======== Supplied records ========
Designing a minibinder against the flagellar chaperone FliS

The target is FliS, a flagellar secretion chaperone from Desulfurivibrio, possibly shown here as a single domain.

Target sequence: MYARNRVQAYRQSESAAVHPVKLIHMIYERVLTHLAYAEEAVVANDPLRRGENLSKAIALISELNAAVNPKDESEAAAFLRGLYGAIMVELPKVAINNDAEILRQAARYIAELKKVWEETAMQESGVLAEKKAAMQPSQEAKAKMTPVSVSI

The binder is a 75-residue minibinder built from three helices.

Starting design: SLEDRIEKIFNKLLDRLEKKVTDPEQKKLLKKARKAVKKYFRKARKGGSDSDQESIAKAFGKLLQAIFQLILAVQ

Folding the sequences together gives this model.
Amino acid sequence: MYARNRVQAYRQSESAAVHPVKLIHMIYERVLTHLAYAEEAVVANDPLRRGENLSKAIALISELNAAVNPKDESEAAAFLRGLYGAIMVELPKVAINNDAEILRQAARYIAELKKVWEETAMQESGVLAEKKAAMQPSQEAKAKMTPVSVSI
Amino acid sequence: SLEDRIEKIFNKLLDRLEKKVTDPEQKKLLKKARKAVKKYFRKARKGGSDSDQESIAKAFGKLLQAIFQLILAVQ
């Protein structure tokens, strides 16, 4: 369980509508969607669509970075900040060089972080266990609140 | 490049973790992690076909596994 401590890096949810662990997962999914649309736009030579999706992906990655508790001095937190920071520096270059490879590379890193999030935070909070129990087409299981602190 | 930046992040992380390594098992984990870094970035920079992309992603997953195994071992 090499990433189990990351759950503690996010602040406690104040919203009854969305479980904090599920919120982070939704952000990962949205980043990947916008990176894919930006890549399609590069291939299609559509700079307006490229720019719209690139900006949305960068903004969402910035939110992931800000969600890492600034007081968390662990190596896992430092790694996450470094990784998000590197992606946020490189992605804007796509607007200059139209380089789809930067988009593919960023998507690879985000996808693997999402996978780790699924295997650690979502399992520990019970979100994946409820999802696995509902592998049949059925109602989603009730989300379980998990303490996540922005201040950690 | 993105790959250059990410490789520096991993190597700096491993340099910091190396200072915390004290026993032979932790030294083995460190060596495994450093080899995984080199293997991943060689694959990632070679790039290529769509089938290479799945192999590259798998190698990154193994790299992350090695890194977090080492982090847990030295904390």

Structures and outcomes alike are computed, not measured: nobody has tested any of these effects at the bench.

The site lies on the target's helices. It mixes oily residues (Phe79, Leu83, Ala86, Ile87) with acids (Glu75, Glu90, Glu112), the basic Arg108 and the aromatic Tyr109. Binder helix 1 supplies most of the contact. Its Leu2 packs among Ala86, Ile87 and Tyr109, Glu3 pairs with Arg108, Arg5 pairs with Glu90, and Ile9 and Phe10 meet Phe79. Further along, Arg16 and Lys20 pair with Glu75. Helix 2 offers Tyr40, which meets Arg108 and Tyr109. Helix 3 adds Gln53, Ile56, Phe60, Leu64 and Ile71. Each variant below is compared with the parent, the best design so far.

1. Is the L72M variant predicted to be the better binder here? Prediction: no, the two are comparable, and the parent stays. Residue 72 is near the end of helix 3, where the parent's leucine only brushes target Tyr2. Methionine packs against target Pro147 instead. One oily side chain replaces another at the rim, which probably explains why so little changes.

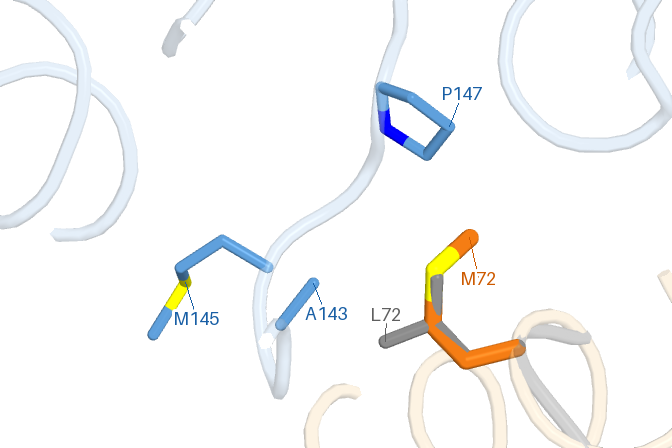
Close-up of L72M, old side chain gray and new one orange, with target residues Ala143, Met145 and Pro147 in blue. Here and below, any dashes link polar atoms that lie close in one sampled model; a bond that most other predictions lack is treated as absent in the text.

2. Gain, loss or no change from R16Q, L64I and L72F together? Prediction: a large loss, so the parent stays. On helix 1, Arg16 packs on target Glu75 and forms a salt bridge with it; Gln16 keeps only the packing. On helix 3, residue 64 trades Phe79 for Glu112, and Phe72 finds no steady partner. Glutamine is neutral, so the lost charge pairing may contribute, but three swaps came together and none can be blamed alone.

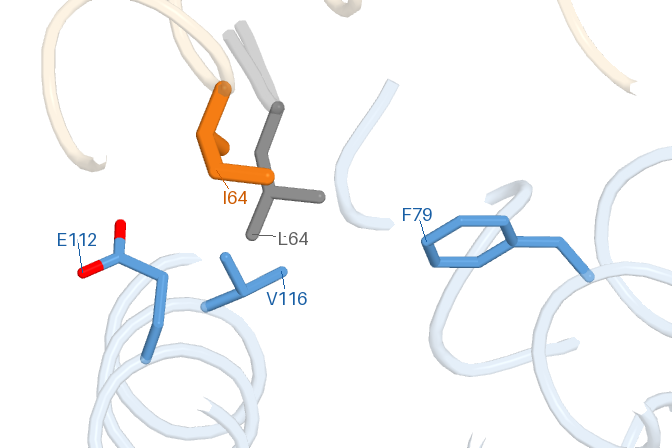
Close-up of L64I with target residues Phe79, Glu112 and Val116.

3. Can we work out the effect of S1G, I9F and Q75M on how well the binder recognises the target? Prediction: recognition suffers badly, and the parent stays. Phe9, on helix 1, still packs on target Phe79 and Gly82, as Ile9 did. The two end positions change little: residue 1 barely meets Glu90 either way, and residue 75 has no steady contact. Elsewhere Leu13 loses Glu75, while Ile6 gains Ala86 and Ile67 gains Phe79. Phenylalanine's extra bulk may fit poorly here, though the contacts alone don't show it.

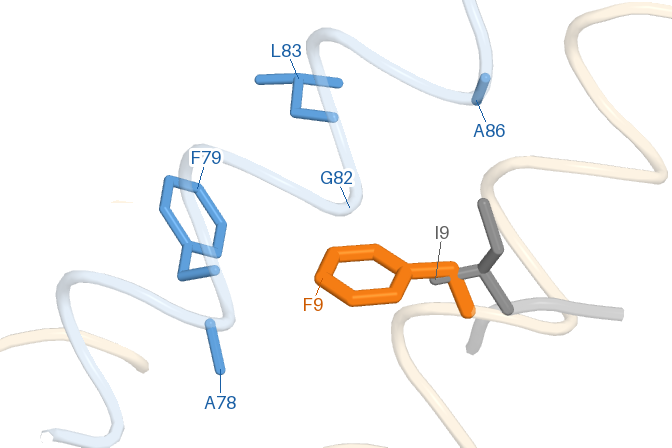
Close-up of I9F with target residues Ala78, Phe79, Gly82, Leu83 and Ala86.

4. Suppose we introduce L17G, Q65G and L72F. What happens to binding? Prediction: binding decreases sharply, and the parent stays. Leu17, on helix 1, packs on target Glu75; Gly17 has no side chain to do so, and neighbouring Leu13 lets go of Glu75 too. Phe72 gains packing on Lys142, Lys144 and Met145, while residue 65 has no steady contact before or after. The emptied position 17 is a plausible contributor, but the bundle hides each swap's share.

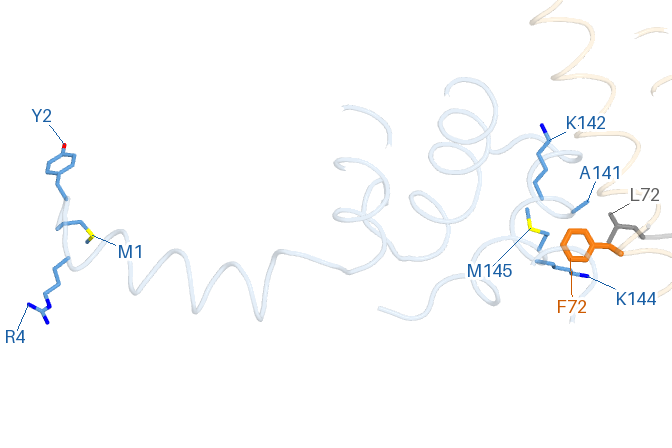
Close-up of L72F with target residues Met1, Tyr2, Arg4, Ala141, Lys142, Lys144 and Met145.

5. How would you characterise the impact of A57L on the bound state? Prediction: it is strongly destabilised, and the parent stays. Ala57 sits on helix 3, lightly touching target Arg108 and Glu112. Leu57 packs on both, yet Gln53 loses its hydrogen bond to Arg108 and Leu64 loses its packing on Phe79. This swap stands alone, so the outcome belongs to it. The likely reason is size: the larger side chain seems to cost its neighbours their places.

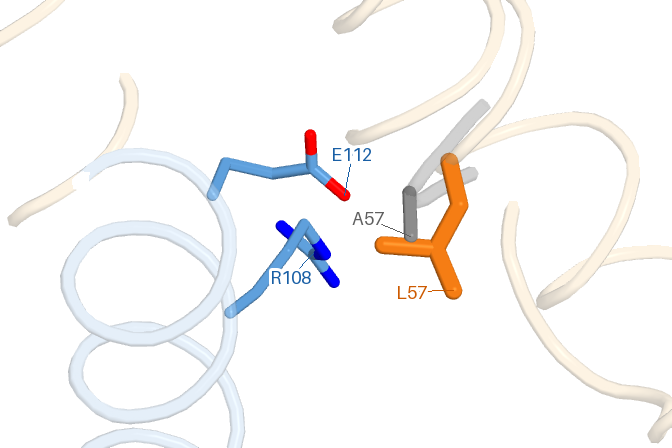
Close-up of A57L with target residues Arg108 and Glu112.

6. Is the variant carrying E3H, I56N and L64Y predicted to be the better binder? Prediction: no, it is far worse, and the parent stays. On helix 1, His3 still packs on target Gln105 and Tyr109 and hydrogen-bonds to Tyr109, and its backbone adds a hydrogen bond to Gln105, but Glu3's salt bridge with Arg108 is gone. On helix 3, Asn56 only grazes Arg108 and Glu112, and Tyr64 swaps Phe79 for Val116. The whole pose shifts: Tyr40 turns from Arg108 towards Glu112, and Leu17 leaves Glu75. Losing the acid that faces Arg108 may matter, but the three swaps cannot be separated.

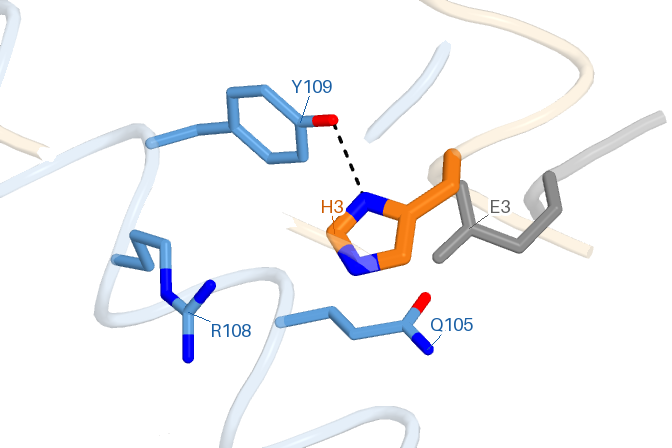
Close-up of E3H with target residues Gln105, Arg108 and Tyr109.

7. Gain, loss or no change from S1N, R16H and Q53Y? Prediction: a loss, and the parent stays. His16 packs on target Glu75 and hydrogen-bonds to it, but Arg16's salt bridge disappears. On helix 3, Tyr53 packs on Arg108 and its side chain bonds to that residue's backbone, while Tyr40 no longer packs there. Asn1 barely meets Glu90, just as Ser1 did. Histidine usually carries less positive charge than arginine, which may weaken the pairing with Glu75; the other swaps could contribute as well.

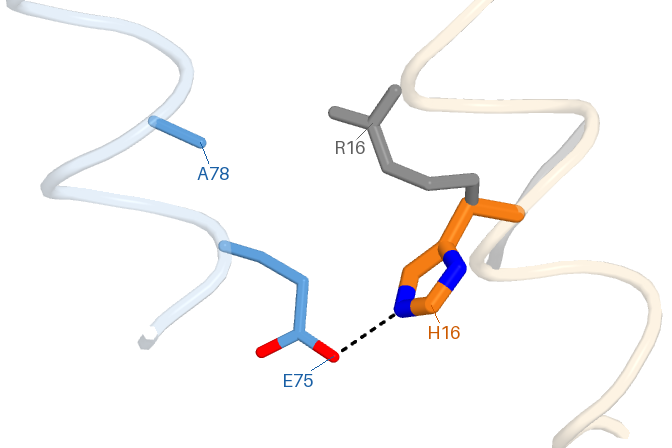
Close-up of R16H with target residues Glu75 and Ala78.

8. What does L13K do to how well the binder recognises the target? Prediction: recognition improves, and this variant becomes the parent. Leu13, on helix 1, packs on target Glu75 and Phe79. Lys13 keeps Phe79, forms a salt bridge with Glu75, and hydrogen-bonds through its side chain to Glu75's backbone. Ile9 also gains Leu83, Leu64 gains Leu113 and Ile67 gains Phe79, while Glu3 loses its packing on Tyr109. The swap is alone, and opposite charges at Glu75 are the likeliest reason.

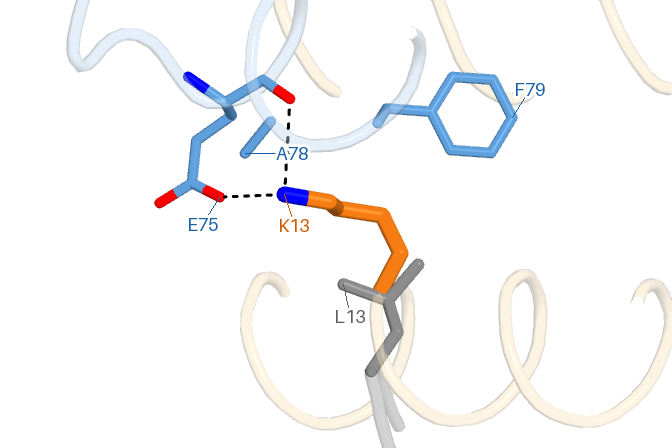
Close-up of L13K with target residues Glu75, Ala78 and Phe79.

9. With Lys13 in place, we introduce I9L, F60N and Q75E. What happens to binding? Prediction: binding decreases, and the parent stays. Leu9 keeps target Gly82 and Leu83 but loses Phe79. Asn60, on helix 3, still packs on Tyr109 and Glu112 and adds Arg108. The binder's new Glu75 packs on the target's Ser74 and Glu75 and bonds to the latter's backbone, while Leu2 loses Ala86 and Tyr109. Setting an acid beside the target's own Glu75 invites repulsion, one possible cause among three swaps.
========
Problem requirements: Go through the entries above and tally each line that has the word "chaperone"; reply with the tally and nothing else.

Result below: 2